More rumors about Microsoft Office for iOS have the Macalope trying to get a straight answer out of the Winotaur. You’d think he’d know better by now.
MACALOPE: The Macalope knows we don’t talk out of school to each other, but what is the deal with Office for iOS? Seriously, this is getting ridiculous. You guys need to get your act together.
WINOTAUR: I surely don’t know what you’re talking about. Our act has never been more together. We are as one.
MACALOPE: Like the Borg?
WINOTAUR: No! Like a family!
MACALOPE: So more like the Mansons then.
WINOTAUR: Who are the Mansons? Is that Modern Family? I don’t get cable in my maze. The Comcast guys keep getting lost and turned to stone by the Medusa. You would not believe what they charge to send someone out now. God, I hate having roommates. The bathroom sink is full of snakes!

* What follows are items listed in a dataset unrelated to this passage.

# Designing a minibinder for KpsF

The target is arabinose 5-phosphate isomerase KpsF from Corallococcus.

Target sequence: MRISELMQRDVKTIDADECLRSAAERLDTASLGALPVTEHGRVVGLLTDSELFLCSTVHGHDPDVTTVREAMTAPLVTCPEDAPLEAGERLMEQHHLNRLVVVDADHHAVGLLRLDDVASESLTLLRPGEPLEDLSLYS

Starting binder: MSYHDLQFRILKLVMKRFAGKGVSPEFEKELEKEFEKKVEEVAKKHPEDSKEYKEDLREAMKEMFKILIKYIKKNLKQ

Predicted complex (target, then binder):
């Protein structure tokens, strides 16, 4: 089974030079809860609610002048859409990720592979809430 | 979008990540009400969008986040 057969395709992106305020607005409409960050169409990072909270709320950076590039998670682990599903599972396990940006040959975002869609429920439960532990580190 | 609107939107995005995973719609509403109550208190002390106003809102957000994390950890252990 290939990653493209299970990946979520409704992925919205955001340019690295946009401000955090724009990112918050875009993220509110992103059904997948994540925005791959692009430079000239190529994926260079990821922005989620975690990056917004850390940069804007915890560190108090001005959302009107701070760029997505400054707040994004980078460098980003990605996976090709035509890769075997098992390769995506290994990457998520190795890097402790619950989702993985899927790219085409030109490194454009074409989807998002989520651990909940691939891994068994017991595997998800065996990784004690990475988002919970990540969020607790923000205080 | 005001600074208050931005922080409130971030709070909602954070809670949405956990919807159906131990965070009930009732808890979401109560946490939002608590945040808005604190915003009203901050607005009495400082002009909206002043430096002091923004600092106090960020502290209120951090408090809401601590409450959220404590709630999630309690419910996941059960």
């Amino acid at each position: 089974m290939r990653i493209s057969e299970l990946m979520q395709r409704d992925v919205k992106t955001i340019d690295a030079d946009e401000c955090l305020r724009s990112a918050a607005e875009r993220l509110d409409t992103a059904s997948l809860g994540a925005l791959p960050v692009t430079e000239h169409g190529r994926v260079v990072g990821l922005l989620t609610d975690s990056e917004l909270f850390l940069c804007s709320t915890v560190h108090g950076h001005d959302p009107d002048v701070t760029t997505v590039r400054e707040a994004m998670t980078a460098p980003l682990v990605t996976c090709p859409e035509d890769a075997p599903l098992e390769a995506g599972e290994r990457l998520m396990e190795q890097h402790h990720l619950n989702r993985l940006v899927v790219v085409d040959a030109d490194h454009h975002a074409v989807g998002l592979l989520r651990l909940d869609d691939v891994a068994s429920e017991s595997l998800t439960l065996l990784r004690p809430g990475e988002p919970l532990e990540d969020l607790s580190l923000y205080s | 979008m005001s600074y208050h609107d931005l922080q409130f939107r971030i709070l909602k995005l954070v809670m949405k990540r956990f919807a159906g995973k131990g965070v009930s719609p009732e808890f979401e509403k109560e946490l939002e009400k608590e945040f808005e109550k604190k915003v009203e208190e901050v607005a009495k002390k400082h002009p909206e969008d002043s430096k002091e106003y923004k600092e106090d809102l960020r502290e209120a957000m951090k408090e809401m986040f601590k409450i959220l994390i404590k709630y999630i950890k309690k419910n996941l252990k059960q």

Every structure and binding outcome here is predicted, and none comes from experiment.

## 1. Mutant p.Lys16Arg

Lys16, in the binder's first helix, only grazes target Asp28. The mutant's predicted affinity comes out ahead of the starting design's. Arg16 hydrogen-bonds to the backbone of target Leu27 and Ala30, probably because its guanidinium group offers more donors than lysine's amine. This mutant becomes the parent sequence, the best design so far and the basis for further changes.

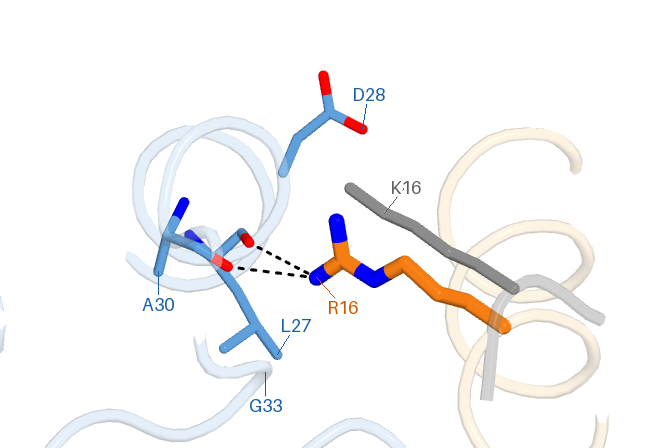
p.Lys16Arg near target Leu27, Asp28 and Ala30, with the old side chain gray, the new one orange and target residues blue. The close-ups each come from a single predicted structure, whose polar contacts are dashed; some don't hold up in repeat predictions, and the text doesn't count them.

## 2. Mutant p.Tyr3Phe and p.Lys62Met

MACALOPE: Can we stay on topic?
WINOTAUR: I don’t know. What were we talking about?
MACALOPE: Office for iOS! Your people keep saying it’s coming and then the official word is “Nothing to see here!”

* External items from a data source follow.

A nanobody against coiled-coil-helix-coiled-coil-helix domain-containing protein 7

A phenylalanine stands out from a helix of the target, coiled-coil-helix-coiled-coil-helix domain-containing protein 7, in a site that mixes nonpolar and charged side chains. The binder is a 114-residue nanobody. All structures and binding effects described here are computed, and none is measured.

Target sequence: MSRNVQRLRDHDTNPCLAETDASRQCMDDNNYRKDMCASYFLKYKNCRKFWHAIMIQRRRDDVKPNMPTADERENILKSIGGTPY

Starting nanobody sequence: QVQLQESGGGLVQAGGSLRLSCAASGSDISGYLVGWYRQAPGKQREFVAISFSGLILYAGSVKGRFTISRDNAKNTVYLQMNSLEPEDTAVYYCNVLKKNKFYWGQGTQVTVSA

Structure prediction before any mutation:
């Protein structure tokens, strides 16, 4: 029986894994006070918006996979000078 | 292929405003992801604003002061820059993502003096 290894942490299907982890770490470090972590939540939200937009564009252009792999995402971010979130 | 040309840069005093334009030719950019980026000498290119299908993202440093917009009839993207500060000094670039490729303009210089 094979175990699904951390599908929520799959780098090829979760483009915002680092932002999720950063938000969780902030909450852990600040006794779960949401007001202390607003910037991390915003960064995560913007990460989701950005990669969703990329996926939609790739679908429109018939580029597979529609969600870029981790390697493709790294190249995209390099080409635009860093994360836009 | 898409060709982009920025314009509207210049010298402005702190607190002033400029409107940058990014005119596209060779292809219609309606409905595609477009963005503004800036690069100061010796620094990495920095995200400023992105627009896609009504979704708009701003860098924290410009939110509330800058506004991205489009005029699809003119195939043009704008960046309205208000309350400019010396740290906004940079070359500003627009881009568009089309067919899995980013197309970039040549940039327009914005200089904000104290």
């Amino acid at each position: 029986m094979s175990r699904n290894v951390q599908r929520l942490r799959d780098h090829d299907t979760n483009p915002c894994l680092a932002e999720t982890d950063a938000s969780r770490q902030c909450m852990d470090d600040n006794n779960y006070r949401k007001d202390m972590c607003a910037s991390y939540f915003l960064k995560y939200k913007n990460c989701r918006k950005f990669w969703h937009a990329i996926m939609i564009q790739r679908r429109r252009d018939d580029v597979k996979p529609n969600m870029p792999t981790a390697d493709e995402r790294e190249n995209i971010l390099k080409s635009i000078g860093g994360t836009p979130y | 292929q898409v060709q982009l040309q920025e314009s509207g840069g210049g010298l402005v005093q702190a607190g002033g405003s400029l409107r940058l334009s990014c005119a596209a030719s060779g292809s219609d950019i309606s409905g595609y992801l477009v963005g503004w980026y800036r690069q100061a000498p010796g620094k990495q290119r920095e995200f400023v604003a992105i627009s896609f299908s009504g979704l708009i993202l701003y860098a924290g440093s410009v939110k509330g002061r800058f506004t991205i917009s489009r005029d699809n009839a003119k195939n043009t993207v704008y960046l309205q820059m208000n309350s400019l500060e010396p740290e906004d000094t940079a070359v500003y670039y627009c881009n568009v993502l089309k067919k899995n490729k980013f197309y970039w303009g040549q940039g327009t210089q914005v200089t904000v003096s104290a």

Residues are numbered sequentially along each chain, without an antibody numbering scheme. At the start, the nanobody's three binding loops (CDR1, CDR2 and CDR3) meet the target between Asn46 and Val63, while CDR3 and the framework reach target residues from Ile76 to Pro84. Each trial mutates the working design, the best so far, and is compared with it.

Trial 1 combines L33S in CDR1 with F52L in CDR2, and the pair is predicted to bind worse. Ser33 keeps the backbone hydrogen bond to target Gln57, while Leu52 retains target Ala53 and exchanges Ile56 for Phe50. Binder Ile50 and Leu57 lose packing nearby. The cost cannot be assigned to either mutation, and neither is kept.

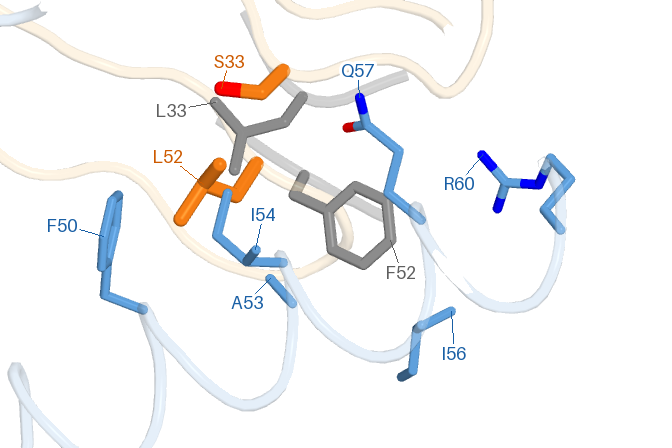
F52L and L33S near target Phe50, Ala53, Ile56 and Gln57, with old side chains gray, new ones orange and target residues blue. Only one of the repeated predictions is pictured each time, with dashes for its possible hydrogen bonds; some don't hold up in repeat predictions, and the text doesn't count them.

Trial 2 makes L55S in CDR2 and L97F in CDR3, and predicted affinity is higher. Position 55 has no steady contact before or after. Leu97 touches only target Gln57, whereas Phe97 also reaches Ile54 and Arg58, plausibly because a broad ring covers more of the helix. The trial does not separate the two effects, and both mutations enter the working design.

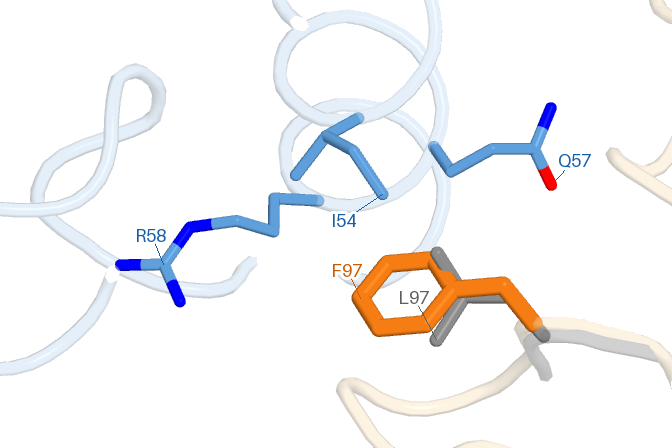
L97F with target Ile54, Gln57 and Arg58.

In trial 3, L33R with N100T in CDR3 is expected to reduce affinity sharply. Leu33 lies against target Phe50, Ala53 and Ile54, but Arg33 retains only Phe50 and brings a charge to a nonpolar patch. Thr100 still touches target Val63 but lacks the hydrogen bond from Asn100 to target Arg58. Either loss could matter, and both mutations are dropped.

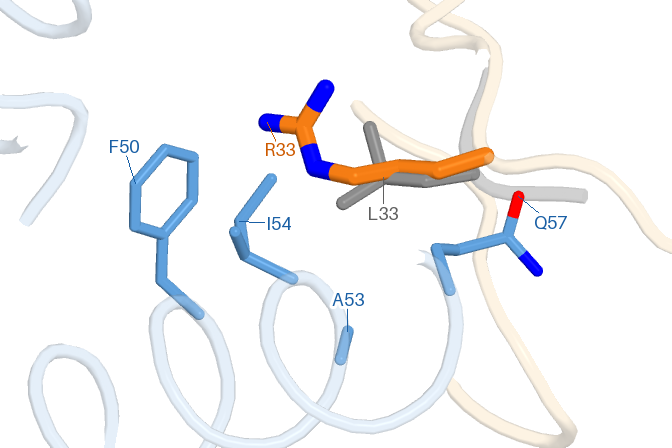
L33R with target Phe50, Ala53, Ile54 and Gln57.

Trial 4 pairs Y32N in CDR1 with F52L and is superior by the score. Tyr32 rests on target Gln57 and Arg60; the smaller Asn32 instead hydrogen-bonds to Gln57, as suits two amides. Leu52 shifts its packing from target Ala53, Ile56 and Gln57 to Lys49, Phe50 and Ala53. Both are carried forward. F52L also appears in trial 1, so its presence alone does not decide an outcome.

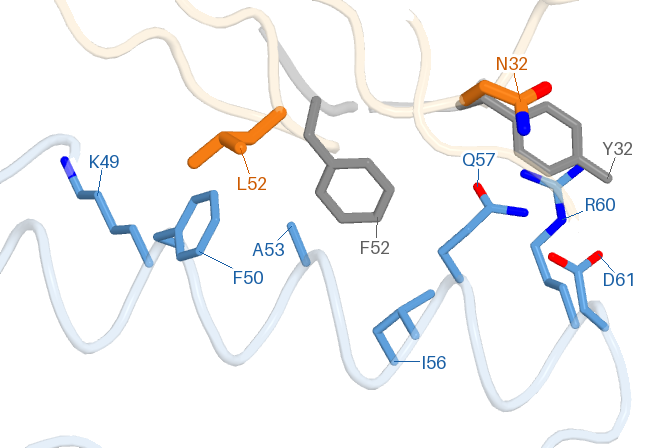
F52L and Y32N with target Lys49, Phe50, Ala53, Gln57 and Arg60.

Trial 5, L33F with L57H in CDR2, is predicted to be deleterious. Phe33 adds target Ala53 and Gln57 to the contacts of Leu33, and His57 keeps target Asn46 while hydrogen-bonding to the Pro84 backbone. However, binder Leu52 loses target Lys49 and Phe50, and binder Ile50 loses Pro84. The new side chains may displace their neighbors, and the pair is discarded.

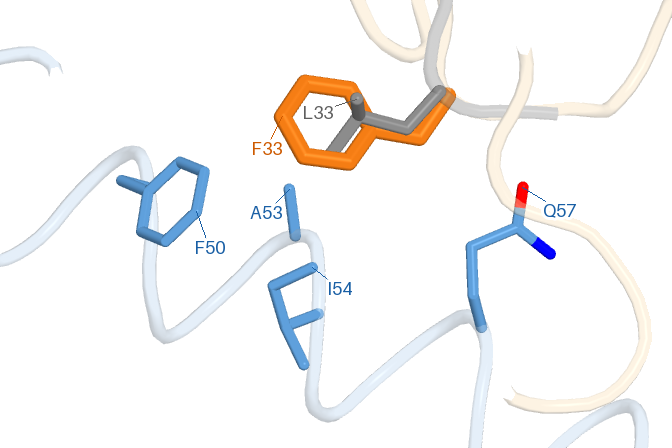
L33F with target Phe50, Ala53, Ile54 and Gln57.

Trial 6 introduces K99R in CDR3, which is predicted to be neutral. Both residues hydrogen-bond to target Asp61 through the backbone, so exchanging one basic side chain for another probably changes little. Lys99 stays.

WINOTAUR: I don’t know what …
MACALOPE: Oh, come on! Yesterday there was news that one of your product managers in the Czech Republic said it’s coming in March and then about five minutes later a corporate PR person says, quote, “The information shared by our Czech subsidiary is not accurate. We do not have anything further to share at this time.”
WINOTAUR: How is that not like a family?
MACALOPE: That is … OK, you’ve got me on that one. But what the heck? Oh, wait, are you just punking us with this stuff?
WINOTAUR: Well, you tell me first, which would make you angrier? Releasing Office for iOS or not releasing it?
MACALOPE: Oh, for …
WINOTAUR: Come on. Gut response. Don’t think about it. Let’s say we have an app ready to ship. Which boils your blood more—shipping it or not shipping it?
MACALOPE: You may not have noticed, but the iPad is doing just fine without Office.
WINOTAUR: Ha-ha! Right. Well, just wait until the Surface hits the fan, buddy!
MACALOPE: Are you sure you want to stick with all the implications of that analogy?
WINOTAUR: What? Uh … oh. Well … you’re the one who’s … going to have a disgusting fan. That’s the … big implication of that analogy.
MACALOPE: Really, we don’t care, we’re just tired of being jerked around.
WINOTAUR: I have nothing further to share at this time.
WINOTAUR: [holds hoof close to the Macalope’s face] Is this bugging you? I’m not touching you.
MACALOPE: And you wonder why you have lousy roommates.
[Editors’ Note: In addition to being a mythical beast, the Macalope is not an employee of Macworld. As a result, the Macalope is always free to criticize any media organization. Even ours.]